-------- Supplied records --------
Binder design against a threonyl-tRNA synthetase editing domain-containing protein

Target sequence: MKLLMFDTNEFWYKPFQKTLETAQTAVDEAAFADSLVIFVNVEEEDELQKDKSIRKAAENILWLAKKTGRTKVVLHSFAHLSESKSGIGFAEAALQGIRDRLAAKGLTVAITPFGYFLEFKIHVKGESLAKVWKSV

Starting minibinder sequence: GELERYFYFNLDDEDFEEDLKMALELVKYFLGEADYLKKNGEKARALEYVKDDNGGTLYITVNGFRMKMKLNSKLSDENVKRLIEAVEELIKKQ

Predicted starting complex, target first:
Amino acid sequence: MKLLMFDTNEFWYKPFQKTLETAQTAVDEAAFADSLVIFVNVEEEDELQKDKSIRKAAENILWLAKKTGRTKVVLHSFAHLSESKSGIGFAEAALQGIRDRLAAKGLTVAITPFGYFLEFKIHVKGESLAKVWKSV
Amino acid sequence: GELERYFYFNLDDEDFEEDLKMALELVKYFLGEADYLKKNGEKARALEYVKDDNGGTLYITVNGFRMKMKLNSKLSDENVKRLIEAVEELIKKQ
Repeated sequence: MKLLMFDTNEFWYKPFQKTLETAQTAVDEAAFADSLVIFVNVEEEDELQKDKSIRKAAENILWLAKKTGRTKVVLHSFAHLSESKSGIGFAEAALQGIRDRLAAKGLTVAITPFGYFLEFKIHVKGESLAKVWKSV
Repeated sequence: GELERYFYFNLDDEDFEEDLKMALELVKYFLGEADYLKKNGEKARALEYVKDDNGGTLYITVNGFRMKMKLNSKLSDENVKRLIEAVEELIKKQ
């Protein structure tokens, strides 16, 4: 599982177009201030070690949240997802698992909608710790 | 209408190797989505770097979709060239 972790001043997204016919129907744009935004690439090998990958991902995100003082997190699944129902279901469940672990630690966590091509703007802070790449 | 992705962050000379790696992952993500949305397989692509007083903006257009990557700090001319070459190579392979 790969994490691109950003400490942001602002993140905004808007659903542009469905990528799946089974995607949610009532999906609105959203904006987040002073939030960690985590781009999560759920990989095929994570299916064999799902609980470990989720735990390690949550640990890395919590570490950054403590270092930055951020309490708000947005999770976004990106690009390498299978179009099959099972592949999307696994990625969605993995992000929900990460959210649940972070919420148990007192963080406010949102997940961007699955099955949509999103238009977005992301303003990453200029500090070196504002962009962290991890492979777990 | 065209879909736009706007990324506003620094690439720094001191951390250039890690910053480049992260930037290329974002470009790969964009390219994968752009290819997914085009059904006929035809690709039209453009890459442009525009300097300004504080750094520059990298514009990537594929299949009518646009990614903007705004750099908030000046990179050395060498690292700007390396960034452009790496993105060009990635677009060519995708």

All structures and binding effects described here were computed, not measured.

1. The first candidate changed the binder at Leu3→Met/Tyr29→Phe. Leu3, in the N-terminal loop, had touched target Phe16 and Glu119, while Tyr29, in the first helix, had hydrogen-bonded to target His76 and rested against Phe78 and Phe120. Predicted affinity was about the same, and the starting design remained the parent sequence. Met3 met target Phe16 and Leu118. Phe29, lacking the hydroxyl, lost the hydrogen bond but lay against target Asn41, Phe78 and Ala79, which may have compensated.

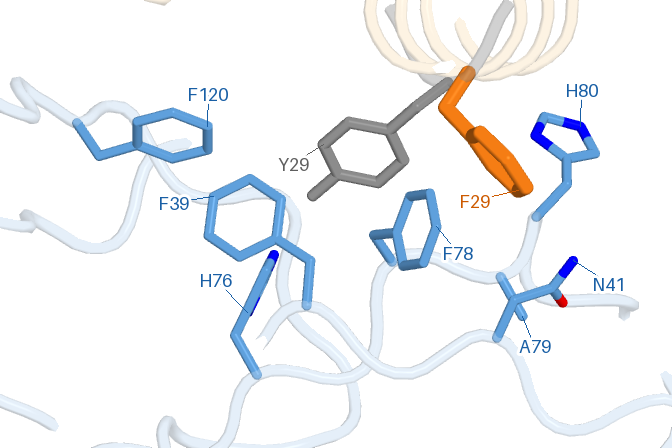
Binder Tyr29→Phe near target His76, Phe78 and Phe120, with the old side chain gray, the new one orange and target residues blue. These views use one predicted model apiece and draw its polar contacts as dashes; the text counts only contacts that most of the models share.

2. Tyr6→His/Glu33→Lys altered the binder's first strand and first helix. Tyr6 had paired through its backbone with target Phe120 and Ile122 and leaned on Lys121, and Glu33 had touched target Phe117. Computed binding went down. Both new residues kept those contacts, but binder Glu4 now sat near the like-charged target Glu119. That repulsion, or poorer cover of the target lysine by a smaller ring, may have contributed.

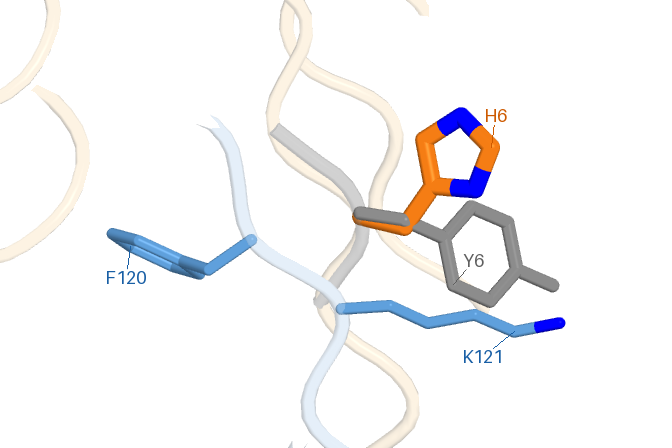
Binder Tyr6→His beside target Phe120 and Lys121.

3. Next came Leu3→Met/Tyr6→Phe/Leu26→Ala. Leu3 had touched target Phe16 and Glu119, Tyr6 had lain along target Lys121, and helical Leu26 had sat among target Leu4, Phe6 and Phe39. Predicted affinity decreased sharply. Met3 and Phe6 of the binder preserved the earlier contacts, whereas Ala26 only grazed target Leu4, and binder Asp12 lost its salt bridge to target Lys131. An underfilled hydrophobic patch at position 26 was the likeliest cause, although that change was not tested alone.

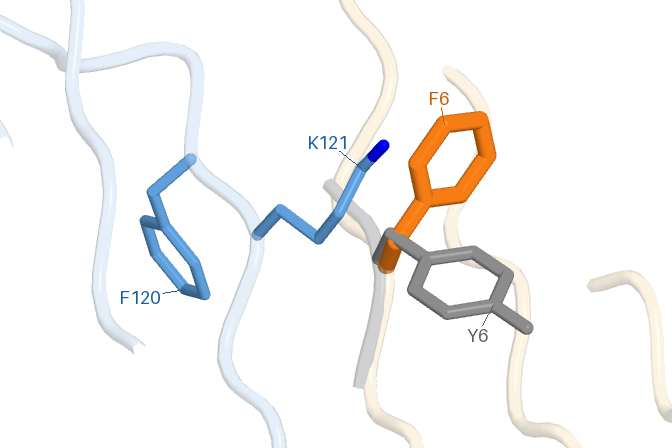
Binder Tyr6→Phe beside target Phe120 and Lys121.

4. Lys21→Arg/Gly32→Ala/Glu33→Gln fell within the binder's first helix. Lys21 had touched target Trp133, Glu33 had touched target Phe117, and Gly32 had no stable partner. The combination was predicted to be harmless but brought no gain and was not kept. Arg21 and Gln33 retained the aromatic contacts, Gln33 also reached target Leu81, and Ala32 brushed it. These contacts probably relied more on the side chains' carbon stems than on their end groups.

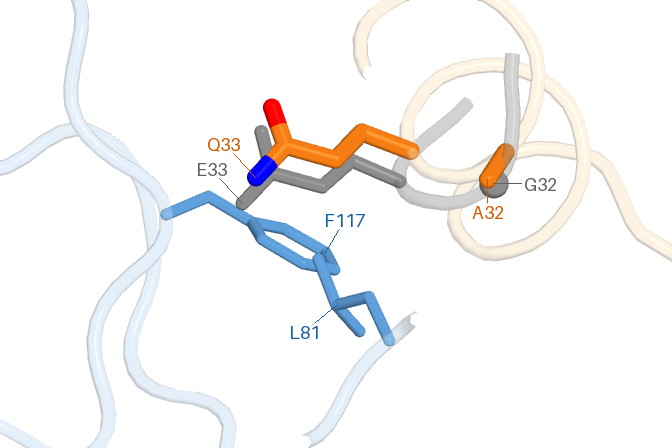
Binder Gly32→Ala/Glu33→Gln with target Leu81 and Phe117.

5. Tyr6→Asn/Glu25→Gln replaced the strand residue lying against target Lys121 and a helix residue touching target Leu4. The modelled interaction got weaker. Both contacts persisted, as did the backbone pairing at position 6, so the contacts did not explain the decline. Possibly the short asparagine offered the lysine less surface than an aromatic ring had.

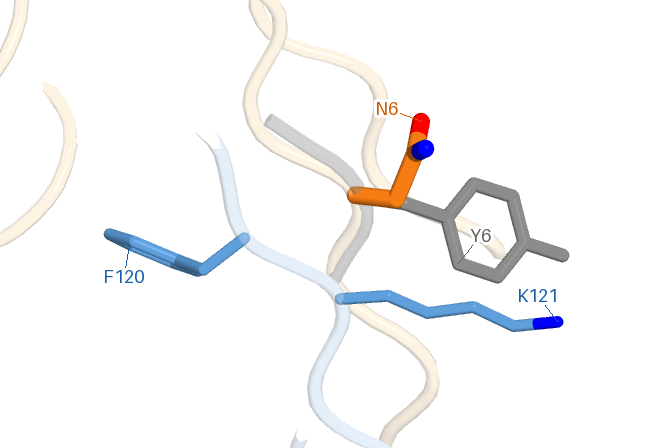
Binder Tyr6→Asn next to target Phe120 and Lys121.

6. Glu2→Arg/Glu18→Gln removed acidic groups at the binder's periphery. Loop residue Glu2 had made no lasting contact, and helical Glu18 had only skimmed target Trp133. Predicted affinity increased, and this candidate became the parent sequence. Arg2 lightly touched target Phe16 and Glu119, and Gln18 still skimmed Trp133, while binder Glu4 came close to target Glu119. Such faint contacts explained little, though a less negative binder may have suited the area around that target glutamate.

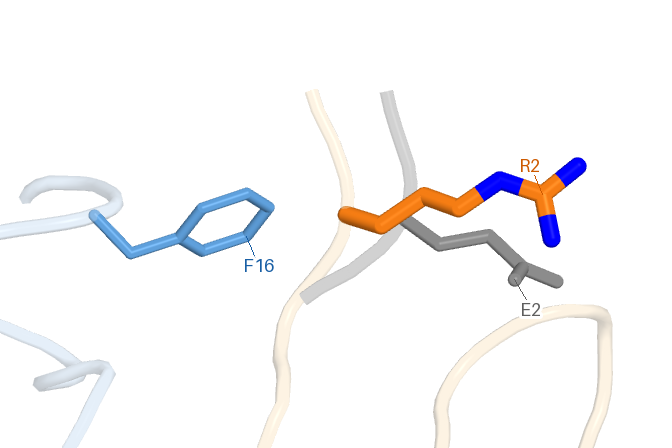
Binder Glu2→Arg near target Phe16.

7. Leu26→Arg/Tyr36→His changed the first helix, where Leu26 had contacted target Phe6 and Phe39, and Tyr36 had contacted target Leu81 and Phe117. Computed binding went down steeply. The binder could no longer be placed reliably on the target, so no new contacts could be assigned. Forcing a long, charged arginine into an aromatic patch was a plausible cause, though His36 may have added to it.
--------
- _Task requirements_: Across the entries above, tally every line that includes the string "lost", then state only the count.

- _Exercise response_: 2